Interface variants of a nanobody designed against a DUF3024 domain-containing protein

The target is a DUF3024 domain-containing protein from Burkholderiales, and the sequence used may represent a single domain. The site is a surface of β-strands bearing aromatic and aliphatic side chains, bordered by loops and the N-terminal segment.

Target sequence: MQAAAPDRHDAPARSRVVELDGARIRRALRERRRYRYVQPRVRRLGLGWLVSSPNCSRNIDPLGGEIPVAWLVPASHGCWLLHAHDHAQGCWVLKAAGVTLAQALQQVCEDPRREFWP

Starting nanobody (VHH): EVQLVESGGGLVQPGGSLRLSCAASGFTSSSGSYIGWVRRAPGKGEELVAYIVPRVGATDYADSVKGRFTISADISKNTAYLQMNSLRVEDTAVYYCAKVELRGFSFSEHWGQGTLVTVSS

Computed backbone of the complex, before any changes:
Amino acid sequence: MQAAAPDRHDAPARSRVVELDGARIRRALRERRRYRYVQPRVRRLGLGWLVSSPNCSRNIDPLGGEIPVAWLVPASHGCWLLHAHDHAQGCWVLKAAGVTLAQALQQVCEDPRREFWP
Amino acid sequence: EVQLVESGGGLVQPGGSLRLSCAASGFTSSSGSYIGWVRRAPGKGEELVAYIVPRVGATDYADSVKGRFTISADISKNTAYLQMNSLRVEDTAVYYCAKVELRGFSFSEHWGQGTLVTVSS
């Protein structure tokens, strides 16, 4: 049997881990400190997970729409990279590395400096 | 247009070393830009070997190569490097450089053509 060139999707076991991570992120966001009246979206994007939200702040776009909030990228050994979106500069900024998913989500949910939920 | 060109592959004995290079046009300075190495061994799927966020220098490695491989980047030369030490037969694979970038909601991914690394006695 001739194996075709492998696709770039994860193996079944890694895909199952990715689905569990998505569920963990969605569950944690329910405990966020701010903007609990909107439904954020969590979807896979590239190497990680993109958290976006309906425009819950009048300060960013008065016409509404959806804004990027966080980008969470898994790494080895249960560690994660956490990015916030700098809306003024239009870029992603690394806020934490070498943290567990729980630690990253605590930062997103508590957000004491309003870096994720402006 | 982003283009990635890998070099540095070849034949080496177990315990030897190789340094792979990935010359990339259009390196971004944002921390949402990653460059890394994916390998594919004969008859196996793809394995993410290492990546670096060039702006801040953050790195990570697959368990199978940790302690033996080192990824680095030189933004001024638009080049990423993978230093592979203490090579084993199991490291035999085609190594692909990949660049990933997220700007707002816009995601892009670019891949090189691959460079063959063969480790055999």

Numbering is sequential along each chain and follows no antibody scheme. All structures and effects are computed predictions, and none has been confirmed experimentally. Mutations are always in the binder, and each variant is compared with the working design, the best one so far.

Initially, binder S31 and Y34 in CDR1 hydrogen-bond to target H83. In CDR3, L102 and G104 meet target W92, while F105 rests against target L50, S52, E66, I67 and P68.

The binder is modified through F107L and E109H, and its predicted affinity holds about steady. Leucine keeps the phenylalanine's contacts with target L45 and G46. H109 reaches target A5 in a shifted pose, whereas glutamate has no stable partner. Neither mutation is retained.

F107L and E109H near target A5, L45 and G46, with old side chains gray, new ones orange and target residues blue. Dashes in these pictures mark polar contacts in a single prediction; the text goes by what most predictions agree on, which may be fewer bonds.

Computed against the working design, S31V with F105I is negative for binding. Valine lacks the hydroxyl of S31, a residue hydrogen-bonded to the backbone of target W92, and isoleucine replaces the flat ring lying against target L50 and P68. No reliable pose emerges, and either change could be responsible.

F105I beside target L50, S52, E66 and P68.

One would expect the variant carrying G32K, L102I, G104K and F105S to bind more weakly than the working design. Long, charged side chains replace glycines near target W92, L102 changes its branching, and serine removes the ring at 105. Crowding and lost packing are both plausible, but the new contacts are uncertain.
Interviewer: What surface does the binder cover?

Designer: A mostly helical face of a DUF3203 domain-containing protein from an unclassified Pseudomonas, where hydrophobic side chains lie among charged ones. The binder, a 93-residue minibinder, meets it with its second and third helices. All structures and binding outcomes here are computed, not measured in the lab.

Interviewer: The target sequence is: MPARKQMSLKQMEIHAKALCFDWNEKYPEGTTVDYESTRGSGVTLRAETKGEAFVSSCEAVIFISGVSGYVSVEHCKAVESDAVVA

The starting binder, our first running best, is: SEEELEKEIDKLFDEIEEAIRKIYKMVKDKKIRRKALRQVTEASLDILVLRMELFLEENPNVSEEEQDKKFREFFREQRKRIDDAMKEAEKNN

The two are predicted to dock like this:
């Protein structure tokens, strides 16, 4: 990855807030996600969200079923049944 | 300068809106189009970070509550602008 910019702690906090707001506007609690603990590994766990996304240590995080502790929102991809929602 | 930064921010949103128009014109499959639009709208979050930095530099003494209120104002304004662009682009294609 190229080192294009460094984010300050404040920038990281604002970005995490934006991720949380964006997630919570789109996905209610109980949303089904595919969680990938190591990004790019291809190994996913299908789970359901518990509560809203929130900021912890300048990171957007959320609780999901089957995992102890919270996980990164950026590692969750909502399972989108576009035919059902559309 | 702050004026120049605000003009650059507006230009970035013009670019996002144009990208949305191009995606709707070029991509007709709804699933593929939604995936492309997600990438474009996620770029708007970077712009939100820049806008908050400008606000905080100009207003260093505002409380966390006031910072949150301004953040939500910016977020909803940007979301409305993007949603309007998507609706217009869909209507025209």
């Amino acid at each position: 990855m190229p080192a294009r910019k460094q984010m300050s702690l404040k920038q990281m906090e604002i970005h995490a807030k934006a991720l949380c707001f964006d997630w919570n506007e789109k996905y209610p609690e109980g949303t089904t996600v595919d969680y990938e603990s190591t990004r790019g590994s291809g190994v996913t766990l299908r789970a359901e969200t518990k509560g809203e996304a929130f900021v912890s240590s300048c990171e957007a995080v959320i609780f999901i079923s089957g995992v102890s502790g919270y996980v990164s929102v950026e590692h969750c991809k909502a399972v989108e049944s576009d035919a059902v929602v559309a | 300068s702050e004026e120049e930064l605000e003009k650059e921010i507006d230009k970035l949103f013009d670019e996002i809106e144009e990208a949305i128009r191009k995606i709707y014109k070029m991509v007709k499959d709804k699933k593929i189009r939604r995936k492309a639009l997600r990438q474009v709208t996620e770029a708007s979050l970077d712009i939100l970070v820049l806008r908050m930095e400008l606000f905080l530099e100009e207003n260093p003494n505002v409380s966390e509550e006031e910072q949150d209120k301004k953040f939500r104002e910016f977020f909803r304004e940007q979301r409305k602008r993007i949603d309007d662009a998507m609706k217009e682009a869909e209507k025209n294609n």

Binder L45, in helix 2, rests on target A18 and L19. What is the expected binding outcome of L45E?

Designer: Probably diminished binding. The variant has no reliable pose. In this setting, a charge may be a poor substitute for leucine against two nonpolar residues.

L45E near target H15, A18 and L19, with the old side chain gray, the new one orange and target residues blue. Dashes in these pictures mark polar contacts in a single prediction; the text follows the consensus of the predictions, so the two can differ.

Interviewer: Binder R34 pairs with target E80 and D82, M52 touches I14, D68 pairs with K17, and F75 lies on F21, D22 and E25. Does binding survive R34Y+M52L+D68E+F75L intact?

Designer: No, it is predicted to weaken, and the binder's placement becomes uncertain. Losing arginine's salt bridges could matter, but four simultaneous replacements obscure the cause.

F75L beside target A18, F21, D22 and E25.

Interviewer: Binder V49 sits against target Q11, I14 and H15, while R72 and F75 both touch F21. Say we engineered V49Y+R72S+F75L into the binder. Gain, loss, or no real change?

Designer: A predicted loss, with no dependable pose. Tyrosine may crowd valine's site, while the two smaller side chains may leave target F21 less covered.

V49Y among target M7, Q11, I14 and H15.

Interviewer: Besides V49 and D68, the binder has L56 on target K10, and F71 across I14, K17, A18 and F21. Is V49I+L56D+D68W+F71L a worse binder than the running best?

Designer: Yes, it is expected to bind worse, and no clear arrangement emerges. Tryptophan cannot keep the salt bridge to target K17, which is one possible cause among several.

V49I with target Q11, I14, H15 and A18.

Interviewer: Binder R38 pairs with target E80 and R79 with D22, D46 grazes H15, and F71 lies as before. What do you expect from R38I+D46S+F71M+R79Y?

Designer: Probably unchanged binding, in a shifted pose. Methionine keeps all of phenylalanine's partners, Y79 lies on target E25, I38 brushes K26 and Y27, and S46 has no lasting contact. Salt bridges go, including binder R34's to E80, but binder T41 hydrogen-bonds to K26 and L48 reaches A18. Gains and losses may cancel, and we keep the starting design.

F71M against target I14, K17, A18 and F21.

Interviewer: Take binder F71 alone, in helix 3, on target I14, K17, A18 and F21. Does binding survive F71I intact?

━━━━━━━━━━━━━━━━━━━━

**Exercise directions:**
Copy the records above exactly, from the first line through the line containing "The target is", and include nothing else.

**Final answer:**
Interface variants of a nanobody designed against a DUF3024 domain-containing protein

The target is a DUF3024 domain-containing protein from Burkholderiales, and the sequence used may represent a single domain. The site is a surface of β-strands bearing aromatic and aliphatic side chains, bordered by loops and the N-terminal segment.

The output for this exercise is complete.